从“行政化管理”到“服务型治理”的转型,本质是人才集团组织能力的升维 —— 从“被动执行政策”的行政主体转变为“主动创造价值”的生态赋能者。这种转型打破传统管理桎梏,通过机制重塑与功能升级,实现组织价值的三重跃迁:
1. 内部创新活跃化。服务型治理通过权力下沉与机制松绑,彻底激活员工创新动能。一方面,赋予员工自主决策权,允许团队围绕市场需求自主孵化服务产品,例如针对直播电商行业人才缺口,员工可牵头组建专项小组,开发“技能培训 + 人才输送 + 合规咨询”的一体化服务包,不再受传统部门职能限制;另一方面,创新激励机制(如项目分成、股权激励)将员工利益与业务成果深度绑定,让员工从“按指令办事的执行者”转变为“主动挖掘需求的创生者”,推动人才服务从“标准化供给”向“个性化创新”迭代,形成“人人可创新、事事能突破” 的内部活力生态。
2. 外部合作平台化。赋能型组织模式让人才集团突破 “单一服务提供商” 的角色局限,转型为连接多方资源的生态枢纽。在横向维度上,集团可整合高校、科研机构、头部企业、人力资源公司等主体,搭建“人才培养—就业匹配—产业协同”的合作网络,例如联合职业院校开发产业定制化课程,对接企业用工需求实现 “订单式培养”;在纵向维度上,通过开放自身数据平台与服务接口,吸引创业团队、金融机构入驻,孵化人才金融、零工经济匹配等创新模块,形成“核心服务 + 生态伙伴” 的共生格局。这种平台化运作,让集团从“独自服务”转变为“组织协同”,大幅拓展人才服务的覆盖边界与价值空间。
3. 资源配置智慧化。服务型治理以数据为核心纽带,重构资源配置逻辑,实现“精准匹配、高效调度”。一方面,通过 “一线直报系统” 实时收集人才与企业需求数据,结合 AI 分析工具生成需求画像,例如快速识别某区域高端制造业的工程师缺口类型与技能要求;另一方面,中后台共享中心基于数据洞察动态调配资源,如根据企业需求紧急程度优先调配猎头团队、根据人才分布密度优化培训资源布局,避免传统行政模式下“资源错配、响应滞后”的问题。这种数据驱动的资源配置方式,让决策从“经验判断”转向“科学精准”,既提升单个服务项目的落地效率,更保障整体资源投入与市场需求的高度契合,为组织持续创造价值提供坚实支撑。

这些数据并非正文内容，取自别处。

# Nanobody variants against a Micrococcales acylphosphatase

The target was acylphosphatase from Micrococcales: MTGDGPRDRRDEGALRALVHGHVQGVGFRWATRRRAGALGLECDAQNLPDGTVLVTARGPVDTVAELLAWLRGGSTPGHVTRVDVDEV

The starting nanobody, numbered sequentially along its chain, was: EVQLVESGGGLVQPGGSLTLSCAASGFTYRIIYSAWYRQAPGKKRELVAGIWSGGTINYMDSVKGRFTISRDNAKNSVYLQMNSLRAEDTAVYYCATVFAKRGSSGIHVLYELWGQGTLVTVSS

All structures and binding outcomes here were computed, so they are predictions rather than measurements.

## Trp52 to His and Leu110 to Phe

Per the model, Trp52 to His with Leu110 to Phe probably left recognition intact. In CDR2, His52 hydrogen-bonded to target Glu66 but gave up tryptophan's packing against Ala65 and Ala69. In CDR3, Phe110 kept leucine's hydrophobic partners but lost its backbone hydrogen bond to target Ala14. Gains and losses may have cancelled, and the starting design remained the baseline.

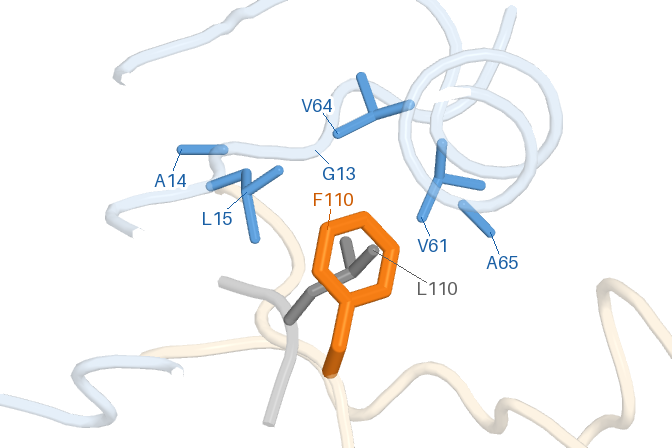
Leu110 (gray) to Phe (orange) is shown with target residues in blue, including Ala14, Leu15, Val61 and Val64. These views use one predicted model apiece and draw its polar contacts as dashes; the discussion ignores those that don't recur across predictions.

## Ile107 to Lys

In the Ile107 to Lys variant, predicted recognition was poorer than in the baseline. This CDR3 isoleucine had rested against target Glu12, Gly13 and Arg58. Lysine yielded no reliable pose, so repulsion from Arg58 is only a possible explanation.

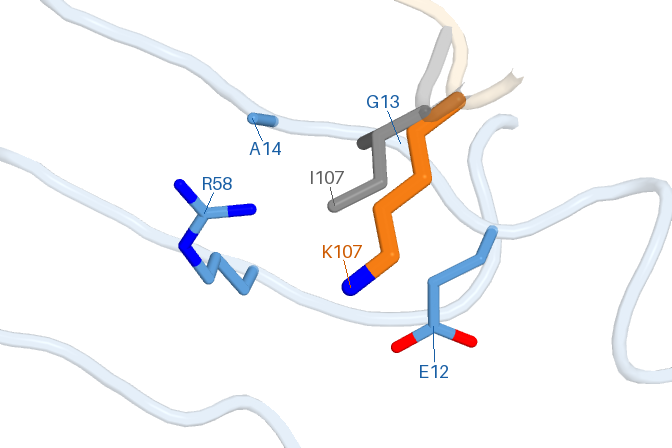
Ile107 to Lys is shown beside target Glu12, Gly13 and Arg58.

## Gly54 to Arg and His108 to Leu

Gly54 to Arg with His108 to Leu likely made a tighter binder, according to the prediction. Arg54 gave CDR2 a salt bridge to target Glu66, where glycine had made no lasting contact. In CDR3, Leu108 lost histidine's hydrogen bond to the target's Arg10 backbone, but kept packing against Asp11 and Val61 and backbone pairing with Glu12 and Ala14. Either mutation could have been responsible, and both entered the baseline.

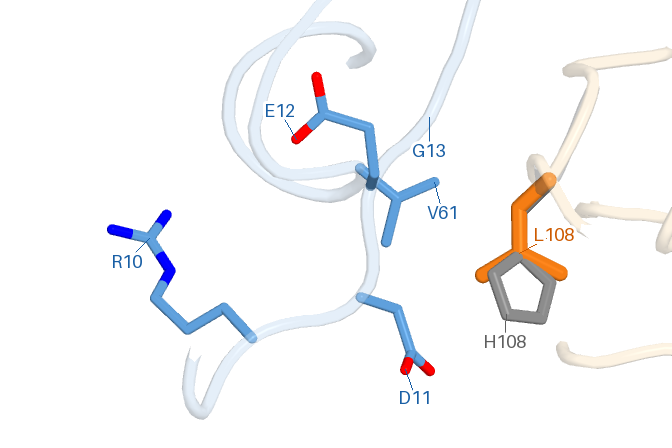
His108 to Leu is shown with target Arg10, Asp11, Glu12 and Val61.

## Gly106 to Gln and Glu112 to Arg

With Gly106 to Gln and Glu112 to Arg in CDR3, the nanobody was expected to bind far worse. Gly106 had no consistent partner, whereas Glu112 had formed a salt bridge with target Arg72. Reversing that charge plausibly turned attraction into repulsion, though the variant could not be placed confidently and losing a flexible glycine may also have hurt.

综上,人才集团的转型之路是在国家人才战略深化与市场化竞争加剧的双重背景下的必然选择。从打破地域割裂而实现资源全域流动,到锚定ToB业务而构建市场核心竞争力,再到革新管理模式而激活组织赋能效能,三大方向并非孤立推进,而是相互支撑、协同发力。跨区域布局为ToB业务拓展提供空间,市场化业务需求倒逼管理模式革新,高效的服务型治理又反哺跨区域与业务转型的落地。未来,随着全国统一大市场的完善与数字化技术的深度渗透,人才集团需持续平衡“政策属性”与“市场基因”,既要坚守服务国家战略的核心定位,又要以更灵活的机制、更精准的服务、更开放的生态,链接人才、企业与产业。唯有如此,才能真正从“地方服务者”成长为“全国性人才生态共建者”,为我国人才资源优化配置、产业高质量升级与创新高地建设提供坚实支撑,在推动人才强国战略落地中实现自身可持续发展。